What to do
Please work out how many lines in the data below contain "predicted", and reply with that number alone.

Provided data
------------------------------------------------------------------------

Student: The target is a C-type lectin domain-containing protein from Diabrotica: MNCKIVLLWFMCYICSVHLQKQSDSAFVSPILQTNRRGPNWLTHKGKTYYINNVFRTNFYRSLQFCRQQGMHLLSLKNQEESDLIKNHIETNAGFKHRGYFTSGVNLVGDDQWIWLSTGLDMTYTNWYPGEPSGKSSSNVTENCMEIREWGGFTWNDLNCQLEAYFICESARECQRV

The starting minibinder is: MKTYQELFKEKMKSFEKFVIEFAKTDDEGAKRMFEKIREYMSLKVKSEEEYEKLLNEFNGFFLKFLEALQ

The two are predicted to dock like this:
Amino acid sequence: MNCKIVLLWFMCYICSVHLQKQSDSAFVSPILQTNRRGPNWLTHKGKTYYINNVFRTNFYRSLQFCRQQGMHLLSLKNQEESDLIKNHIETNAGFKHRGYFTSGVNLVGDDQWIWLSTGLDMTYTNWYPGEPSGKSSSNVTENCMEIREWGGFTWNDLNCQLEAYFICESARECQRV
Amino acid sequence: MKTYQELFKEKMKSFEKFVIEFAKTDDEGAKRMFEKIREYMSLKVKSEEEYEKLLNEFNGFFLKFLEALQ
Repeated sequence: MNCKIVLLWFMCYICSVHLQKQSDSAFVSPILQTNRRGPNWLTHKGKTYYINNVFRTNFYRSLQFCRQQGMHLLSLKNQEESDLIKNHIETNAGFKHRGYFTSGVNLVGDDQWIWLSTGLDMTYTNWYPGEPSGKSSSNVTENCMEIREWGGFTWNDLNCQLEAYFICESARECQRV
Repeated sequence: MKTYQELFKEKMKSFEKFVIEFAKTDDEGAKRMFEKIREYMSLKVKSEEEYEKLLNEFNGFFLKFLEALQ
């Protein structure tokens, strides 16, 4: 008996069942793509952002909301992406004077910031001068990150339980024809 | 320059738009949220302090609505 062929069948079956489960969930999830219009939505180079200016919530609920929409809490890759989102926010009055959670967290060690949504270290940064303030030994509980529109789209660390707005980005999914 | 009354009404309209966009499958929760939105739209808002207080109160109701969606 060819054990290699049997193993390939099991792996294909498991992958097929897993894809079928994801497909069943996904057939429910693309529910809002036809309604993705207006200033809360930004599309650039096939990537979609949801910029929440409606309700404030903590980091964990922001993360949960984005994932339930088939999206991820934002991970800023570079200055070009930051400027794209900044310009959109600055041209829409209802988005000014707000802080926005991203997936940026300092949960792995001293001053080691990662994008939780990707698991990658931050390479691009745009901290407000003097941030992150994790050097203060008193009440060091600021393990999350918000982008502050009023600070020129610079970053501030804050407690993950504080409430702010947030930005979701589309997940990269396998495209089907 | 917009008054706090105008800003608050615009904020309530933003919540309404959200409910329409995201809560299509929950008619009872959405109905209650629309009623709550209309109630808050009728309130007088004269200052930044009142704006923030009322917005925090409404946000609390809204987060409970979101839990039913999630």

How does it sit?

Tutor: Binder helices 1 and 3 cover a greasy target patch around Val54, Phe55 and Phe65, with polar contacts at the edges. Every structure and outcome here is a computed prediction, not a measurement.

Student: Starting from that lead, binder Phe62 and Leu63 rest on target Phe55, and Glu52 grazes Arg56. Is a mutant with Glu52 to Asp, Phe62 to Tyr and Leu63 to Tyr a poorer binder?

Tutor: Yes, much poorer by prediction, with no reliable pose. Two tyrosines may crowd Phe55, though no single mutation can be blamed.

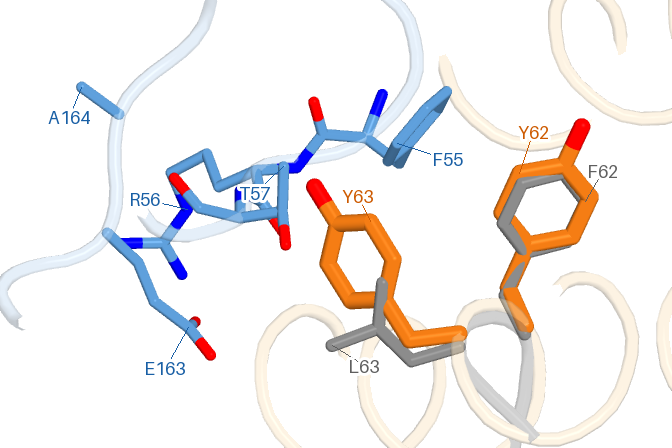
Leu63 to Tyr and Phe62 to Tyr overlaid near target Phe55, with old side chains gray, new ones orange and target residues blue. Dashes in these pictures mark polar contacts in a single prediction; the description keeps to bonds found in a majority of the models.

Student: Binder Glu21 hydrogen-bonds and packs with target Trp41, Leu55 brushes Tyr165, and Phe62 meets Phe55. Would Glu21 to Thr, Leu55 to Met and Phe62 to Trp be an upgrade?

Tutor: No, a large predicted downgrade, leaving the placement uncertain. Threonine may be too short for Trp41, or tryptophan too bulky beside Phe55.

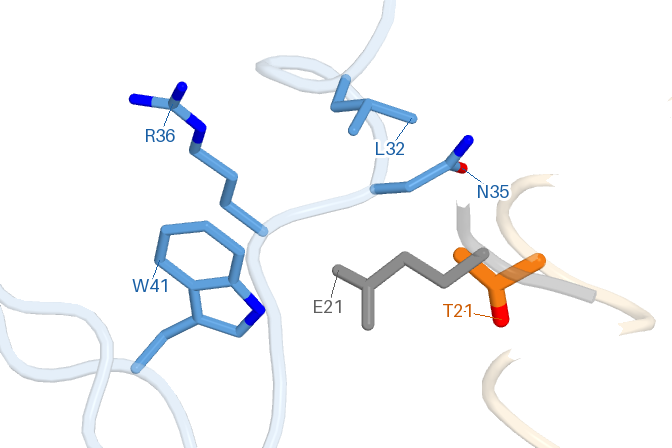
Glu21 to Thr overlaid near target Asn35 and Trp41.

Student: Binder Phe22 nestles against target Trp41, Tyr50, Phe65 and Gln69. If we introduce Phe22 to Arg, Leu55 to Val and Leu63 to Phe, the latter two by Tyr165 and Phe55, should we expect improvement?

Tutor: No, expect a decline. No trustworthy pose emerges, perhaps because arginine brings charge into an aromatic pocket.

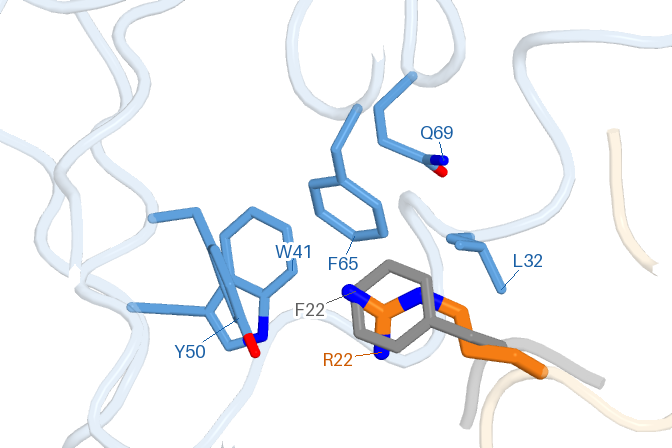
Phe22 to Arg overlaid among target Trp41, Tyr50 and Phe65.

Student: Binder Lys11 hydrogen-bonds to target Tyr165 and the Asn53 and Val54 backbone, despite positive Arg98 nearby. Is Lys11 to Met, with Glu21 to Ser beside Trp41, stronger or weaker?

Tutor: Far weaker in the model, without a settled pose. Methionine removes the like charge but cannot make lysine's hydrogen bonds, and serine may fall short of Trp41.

------------------------------------------------------------------------

Response
2